* [TASK]: Among the lines below, which ones contain the word "chains"? Copy every such line.

(Data entries)
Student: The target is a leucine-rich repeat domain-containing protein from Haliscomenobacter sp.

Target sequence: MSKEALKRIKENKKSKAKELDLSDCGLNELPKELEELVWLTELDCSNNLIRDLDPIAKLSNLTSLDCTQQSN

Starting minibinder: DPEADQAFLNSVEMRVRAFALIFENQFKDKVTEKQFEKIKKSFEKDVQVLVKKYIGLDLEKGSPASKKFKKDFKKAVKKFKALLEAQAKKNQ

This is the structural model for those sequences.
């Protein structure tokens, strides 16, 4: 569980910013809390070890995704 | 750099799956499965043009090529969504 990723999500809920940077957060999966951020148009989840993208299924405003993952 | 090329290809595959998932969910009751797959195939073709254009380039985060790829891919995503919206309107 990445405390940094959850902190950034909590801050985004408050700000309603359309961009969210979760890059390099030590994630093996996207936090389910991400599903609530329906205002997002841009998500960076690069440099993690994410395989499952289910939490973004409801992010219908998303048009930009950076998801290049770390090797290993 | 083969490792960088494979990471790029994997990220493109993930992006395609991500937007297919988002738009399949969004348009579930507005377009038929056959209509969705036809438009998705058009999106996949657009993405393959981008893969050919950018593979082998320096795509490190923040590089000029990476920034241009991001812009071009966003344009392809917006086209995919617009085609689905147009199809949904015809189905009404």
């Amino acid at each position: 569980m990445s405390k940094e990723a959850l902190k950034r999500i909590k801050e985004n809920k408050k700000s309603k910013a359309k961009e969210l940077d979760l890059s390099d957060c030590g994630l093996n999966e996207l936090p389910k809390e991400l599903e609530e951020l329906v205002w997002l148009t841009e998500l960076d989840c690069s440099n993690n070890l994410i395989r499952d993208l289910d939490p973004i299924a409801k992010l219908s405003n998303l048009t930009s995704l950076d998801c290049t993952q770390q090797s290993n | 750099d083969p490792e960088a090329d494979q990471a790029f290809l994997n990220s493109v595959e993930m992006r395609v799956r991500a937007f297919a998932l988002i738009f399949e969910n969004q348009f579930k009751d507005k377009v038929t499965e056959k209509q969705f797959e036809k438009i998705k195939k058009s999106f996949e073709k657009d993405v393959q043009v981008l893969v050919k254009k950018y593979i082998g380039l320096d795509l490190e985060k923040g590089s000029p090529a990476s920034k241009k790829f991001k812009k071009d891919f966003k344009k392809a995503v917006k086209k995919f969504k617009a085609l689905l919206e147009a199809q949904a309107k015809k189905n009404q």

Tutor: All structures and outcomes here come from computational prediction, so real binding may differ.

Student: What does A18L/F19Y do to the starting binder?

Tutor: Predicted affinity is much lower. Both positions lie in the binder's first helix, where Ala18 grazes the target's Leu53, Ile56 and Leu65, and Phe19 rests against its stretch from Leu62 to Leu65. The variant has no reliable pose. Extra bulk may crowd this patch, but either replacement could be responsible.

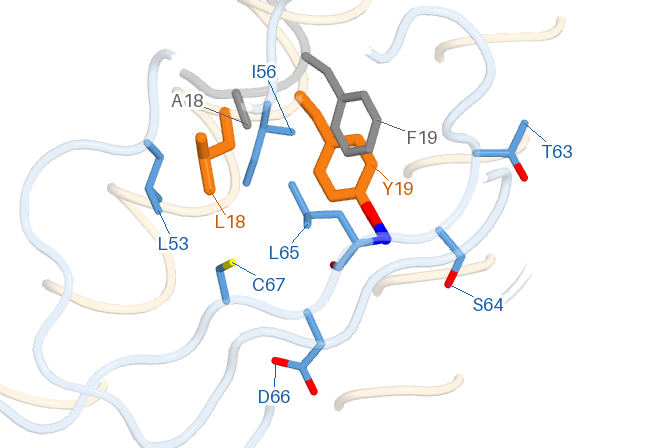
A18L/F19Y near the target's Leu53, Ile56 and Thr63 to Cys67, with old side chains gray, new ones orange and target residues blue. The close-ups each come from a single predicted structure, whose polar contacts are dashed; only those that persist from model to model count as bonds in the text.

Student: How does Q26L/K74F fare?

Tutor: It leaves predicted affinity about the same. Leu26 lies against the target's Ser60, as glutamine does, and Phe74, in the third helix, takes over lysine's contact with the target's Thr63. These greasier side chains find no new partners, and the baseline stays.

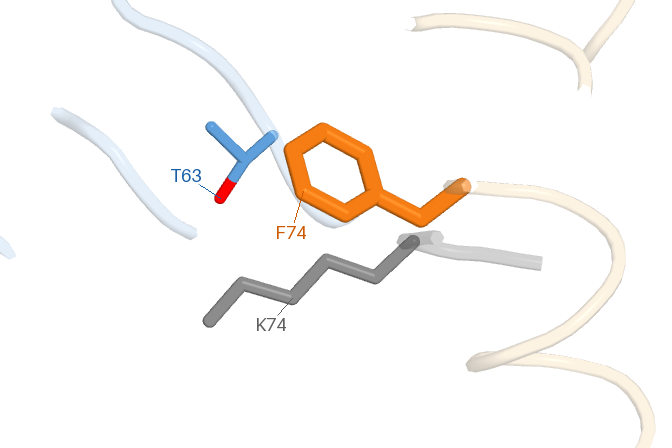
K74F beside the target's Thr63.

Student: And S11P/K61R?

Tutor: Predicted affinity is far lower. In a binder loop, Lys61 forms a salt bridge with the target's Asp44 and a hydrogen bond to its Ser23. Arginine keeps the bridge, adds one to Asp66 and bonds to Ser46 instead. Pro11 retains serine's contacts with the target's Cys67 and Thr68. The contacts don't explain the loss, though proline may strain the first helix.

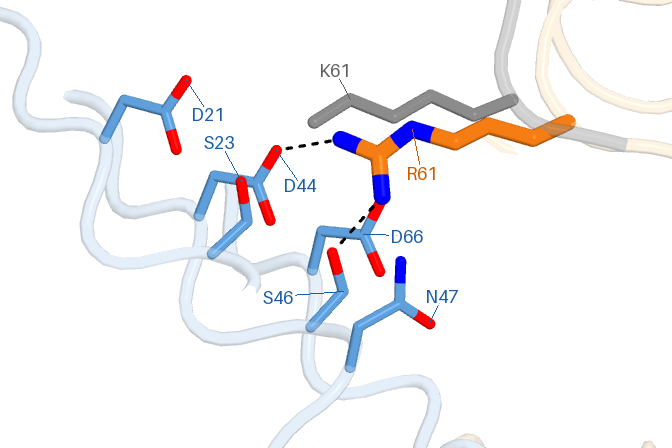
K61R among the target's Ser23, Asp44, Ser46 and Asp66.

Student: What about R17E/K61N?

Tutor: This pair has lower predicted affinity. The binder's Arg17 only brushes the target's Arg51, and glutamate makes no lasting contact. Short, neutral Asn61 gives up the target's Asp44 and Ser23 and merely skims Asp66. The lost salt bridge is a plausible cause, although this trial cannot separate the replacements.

* [TASK OUTPUT]:
A18L/F19Y near the target's Leu53, Ile56 and Thr63 to Cys67, with old side chains gray, new ones orange and target residues blue. The close-ups each come from a single predicted structure, whose polar contacts are dashed; only those that persist from model to model count as bonds in the text.
Tutor: It leaves predicted affinity about the same. Leu26 lies against the target's Ser60, as glutamine does, and Phe74, in the third helix, takes over lysine's contact with the target's Thr63. These greasier side chains find no new partners, and the baseline stays.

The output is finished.